Nel regno del Nerello Mascalese: sotto l’Etna, tre vini da record
Vendemmia sull’Etna. Per ora annunciata, fra i piccoli coni e la verzura di un sottobosco che macchia le pietre nere, la vigna, i boschi di castagni e gli alberi da frutto.
Un mare verde fra il vulcano e il mare, fra Giava, Sumatra e Passopisciaro, contrada e bottiglia di Franchetti che per prima ha fatto innamorare Milano.
I rossi dell’Etna, salendo da Zafferana a Castiglione di Sicilia, avevano in realtà già fatto innamorare americani e inglesi, giapponesi e coreani, tutti i palati sentimentali e i nasi curiosi.

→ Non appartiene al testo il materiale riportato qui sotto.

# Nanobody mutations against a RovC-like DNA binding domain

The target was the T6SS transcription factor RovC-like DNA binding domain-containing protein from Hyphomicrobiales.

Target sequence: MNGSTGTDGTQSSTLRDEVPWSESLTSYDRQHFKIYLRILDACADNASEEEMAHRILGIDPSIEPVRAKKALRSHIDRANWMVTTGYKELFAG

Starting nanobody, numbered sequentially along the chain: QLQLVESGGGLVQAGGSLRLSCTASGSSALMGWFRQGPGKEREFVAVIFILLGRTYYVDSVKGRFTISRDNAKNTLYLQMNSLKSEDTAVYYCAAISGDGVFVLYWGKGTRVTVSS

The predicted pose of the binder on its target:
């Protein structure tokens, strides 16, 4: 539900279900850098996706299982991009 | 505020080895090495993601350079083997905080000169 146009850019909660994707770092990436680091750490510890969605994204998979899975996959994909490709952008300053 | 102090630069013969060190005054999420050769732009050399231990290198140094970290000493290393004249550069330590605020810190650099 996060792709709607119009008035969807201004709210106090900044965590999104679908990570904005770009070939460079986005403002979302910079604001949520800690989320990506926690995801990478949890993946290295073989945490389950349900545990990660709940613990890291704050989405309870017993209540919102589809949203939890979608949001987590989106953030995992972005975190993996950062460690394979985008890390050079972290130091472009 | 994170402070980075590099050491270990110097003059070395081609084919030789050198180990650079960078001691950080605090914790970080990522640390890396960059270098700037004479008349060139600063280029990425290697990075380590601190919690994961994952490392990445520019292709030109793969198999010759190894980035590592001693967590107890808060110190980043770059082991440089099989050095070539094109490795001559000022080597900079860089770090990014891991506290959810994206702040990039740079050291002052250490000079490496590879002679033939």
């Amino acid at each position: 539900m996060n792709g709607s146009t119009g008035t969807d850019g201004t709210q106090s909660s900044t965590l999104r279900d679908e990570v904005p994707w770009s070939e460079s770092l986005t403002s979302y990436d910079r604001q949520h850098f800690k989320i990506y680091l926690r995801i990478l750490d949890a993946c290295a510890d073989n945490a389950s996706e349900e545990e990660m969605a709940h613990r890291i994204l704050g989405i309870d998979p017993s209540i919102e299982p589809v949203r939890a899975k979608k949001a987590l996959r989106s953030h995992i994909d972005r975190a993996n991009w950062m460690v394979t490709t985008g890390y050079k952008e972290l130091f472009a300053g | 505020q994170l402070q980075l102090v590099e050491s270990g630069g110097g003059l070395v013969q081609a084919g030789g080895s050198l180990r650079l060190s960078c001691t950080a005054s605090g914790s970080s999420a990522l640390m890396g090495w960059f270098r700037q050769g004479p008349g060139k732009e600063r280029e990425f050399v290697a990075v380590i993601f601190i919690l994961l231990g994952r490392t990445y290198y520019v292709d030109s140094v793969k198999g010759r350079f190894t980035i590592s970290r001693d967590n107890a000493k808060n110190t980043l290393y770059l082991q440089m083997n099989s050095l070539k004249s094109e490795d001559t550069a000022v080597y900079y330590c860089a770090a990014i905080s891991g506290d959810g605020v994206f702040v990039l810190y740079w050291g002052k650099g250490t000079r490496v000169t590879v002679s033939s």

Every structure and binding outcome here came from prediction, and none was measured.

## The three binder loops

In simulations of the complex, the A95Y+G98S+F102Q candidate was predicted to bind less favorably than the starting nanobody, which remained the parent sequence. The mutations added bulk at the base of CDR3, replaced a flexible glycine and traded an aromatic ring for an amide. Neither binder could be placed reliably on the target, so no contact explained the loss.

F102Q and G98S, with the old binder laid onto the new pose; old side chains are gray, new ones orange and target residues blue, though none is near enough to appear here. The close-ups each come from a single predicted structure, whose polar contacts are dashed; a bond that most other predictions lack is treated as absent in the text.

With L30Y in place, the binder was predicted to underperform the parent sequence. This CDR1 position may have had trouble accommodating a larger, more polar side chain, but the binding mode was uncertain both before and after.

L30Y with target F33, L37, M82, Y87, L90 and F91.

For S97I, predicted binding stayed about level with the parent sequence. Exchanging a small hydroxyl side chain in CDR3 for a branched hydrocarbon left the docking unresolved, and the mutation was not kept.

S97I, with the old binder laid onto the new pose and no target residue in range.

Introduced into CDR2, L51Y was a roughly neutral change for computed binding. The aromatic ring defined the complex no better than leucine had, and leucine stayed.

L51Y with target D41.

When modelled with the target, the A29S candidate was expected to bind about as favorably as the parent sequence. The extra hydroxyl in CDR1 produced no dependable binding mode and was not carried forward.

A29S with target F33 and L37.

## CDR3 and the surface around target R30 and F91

Un terreno segnato dalla diversa mineralità delle colate e della sabbia, l’esposizione. Poche bottiglie, biodiversità altissima e tre autoctoni: Nerello Mascalese e Nerello Cappuccio, le bacche bianche di Carricante. Piante con tre grappoli sotto le foglie, le botti vecchie, il cemento e l’acciaio.
Le prime verticali per una produzione che comincia a lavorare i cultivar in purezza solo dal 1995 e dopo il 2000. L’esportazione che arriva al 90 per cento, le annate esaurite. La prossima passione che dovrebbe scoppiare a Milano (ma Claudio Sadler mi ha confessato di essere impazzito, giustamente, per il Cappuccio).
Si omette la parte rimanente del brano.